THE PROBLEM ▸ Lines of the listing that contain "Probably" need to be copied.
'''
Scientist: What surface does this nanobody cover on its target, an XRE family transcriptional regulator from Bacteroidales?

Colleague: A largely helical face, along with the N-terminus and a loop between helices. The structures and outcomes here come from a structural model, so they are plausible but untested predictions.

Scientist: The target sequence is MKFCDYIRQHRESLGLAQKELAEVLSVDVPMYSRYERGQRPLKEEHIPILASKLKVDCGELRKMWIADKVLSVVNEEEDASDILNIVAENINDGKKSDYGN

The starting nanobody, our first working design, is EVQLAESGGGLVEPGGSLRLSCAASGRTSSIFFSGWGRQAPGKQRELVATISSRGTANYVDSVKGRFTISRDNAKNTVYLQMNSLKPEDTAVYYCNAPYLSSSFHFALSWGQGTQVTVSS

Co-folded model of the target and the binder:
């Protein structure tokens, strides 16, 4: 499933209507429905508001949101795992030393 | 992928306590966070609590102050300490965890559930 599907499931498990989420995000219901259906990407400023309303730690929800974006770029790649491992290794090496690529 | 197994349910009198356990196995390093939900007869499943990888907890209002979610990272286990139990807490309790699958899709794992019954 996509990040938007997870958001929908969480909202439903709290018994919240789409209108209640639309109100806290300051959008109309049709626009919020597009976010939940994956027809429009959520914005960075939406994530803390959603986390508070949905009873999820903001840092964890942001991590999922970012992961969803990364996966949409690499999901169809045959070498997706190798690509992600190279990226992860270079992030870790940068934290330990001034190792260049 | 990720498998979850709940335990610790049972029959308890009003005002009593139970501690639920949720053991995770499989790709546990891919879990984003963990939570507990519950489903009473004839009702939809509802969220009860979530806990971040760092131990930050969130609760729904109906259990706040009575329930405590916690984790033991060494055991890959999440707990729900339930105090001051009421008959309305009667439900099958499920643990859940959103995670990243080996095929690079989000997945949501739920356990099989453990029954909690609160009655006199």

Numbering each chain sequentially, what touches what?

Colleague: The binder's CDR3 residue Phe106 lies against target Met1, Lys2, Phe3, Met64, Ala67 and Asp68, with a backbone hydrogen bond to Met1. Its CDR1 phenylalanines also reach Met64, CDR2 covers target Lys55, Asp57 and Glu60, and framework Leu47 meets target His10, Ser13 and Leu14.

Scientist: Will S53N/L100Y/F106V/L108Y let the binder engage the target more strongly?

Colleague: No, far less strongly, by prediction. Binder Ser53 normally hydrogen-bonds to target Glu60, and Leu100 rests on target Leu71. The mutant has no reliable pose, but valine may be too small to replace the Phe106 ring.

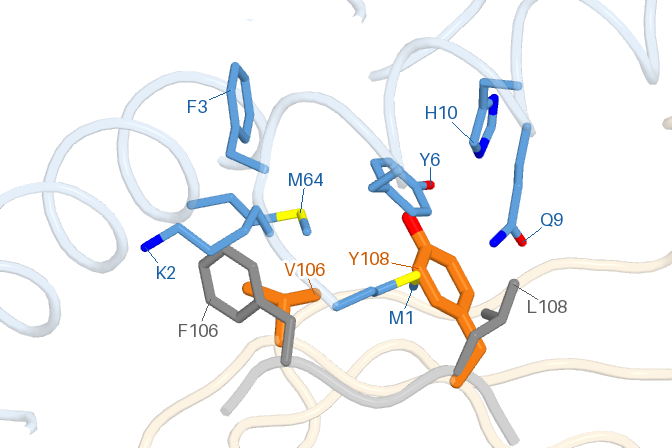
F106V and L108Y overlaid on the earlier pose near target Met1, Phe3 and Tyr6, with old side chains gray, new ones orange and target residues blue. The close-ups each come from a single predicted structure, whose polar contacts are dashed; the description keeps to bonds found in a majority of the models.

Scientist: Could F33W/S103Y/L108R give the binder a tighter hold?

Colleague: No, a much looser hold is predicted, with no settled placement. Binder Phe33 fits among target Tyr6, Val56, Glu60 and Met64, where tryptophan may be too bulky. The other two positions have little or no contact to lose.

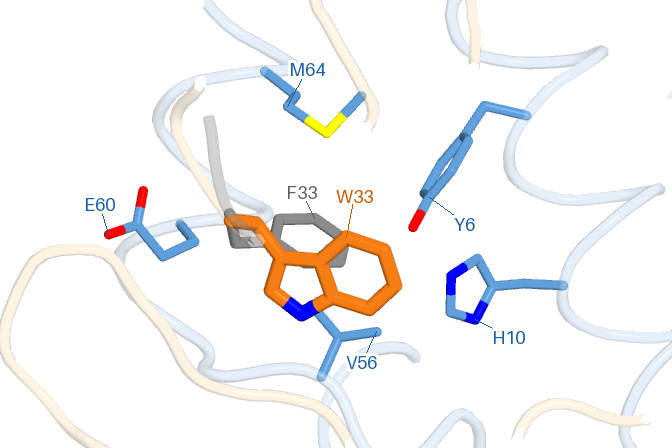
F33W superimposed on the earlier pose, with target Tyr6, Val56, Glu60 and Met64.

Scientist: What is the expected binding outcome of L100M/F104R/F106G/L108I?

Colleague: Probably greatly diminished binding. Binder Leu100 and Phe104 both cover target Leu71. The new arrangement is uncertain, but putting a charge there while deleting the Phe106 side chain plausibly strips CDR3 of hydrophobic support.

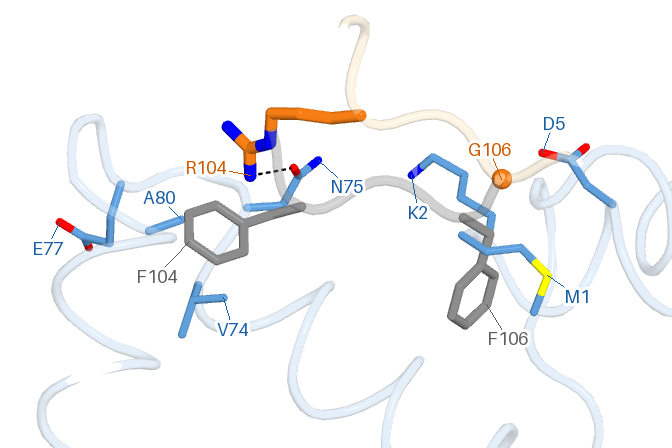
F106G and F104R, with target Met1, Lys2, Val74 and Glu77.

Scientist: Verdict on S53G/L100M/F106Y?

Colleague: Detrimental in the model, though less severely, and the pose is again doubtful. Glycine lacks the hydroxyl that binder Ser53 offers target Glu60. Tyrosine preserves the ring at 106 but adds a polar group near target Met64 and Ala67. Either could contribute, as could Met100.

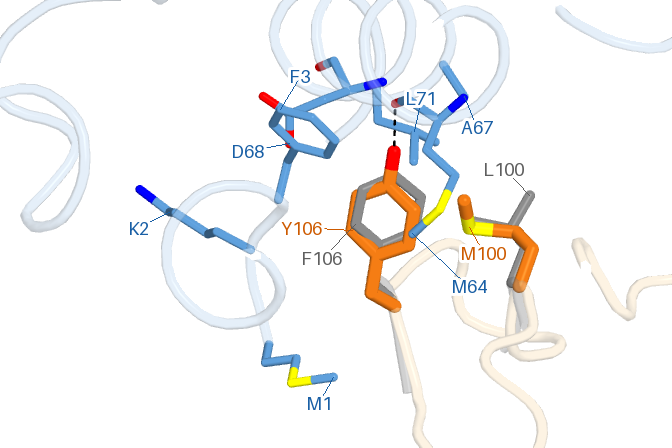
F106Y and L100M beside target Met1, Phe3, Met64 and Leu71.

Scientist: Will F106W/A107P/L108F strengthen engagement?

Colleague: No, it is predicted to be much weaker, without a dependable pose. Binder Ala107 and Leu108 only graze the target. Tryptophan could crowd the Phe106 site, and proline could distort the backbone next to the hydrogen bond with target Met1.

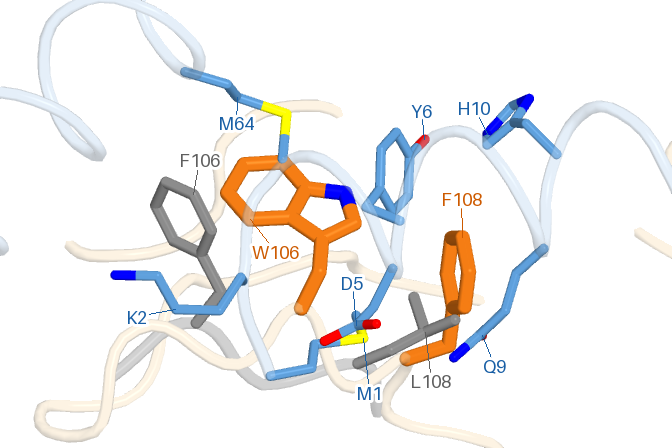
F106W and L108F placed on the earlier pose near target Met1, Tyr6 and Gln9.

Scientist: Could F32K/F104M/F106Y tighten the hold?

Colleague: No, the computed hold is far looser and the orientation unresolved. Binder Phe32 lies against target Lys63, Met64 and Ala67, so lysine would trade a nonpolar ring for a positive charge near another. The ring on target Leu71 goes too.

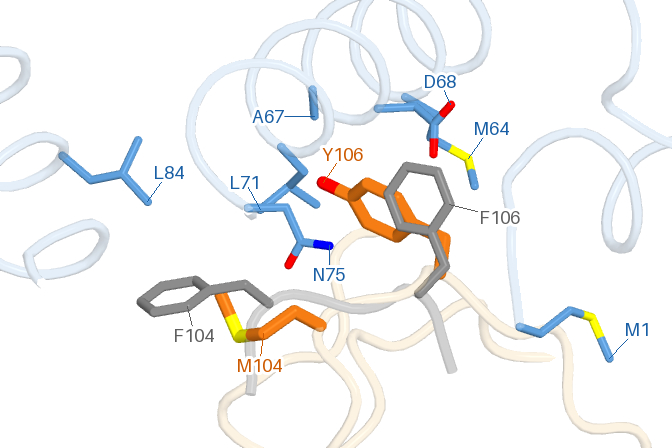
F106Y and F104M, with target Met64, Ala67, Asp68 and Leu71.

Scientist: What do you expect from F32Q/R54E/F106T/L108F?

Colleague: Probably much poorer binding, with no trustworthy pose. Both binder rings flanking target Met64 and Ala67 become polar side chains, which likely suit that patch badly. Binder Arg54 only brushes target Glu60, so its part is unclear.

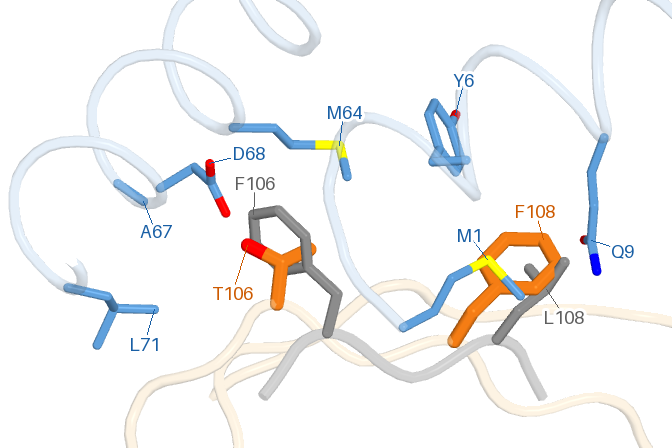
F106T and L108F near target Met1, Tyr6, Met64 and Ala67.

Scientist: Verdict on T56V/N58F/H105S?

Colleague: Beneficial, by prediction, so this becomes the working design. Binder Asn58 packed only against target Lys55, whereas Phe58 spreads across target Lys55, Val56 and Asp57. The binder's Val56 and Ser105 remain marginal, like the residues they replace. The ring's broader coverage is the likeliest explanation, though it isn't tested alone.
'''
SOLUTION TO THE EXERCISE ▸
Colleague: Probably greatly diminished binding. Binder Leu100 and Phe104 both cover target Leu71. The new arrangement is uncertain, but putting a charge there while deleting the Phe106 side chain plausibly strips CDR3 of hydrophobic support.
Colleague: Probably much poorer binding, with no trustworthy pose. Both binder rings flanking target Met64 and Ala67 become polar side chains, which likely suit that patch badly. Binder Arg54 only brushes target Glu60, so its part is unclear.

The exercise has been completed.